Entries provided: Begin

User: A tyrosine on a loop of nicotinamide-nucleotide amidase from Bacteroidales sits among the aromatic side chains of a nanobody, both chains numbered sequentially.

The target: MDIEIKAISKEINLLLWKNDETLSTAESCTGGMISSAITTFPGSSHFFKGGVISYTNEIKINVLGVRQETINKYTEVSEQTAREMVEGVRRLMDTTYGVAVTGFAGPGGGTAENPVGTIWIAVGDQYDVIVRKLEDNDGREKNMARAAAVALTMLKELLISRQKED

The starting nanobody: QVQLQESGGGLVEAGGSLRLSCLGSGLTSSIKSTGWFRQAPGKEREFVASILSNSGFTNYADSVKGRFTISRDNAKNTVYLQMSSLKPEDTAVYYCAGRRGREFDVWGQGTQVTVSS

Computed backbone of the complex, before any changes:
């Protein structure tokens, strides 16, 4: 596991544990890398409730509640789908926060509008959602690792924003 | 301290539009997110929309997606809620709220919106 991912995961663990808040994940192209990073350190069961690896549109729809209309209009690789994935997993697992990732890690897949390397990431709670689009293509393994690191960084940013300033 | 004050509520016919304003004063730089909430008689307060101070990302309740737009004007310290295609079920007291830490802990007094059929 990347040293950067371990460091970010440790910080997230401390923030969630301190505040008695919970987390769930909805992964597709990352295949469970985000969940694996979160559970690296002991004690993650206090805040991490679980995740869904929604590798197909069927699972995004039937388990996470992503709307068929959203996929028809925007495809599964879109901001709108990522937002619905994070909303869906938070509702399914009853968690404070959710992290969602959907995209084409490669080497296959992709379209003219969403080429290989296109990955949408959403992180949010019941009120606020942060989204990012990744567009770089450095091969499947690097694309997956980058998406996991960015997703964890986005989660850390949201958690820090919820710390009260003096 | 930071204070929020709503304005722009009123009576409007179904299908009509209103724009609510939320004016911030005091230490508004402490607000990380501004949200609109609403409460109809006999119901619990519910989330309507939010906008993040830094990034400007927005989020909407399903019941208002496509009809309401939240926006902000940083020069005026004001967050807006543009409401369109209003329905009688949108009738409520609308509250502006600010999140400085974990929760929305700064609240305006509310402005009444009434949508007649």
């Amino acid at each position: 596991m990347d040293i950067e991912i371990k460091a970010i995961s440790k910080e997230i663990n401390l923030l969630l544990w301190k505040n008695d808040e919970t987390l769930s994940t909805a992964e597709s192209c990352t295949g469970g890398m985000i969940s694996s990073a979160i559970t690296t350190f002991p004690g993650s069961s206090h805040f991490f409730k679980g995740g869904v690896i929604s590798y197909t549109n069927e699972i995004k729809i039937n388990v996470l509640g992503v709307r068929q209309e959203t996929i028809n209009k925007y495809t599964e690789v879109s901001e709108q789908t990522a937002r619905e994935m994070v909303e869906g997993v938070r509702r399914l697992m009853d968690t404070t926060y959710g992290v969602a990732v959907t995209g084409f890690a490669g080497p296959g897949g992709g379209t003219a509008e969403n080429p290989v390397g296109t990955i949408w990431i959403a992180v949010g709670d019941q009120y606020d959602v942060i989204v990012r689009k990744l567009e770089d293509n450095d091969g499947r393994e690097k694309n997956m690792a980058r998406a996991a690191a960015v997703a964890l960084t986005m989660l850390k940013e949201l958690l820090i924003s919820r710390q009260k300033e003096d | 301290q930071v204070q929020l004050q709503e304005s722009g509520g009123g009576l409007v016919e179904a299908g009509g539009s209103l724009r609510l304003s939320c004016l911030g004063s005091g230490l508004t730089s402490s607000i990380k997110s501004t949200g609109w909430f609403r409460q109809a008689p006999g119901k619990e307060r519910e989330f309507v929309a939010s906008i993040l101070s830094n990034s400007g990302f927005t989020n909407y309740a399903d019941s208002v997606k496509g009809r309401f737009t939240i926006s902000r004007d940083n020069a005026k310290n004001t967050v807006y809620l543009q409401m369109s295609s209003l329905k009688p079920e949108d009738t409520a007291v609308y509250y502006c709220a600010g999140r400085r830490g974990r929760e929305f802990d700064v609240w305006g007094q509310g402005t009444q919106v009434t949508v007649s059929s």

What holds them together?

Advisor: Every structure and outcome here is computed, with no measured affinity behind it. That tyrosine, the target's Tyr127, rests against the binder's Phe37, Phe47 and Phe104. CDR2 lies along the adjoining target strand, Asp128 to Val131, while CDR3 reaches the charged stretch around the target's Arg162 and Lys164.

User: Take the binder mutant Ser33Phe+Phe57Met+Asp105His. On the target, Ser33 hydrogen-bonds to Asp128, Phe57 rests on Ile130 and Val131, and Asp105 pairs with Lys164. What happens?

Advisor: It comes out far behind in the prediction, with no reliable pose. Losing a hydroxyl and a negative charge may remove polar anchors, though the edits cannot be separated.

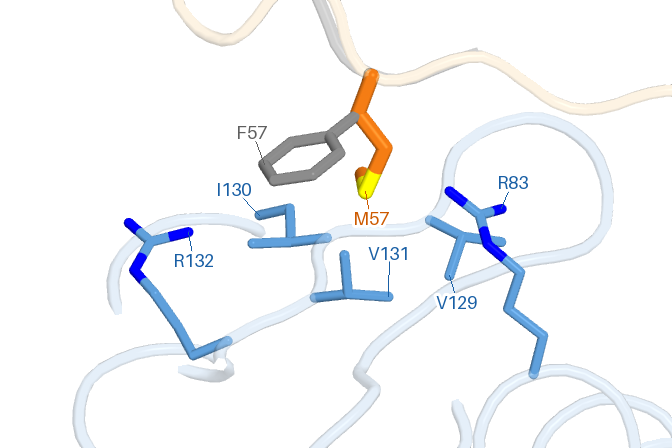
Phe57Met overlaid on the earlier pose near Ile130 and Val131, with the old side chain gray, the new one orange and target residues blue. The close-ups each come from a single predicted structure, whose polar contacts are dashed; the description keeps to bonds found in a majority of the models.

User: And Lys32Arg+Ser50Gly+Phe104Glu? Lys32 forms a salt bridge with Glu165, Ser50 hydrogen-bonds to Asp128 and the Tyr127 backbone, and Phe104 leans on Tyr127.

Entries provided: End

Your goal: Copy out the lines of the data where the string "What" occurs.

Solution for this exercise:
What holds them together?
User: Take the binder mutant Ser33Phe+Phe57Met+Asp105His. On the target, Ser33 hydrogen-bonds to Asp128, Phe57 rests on Ile130 and Val131, and Asp105 pairs with Lys164. What happens?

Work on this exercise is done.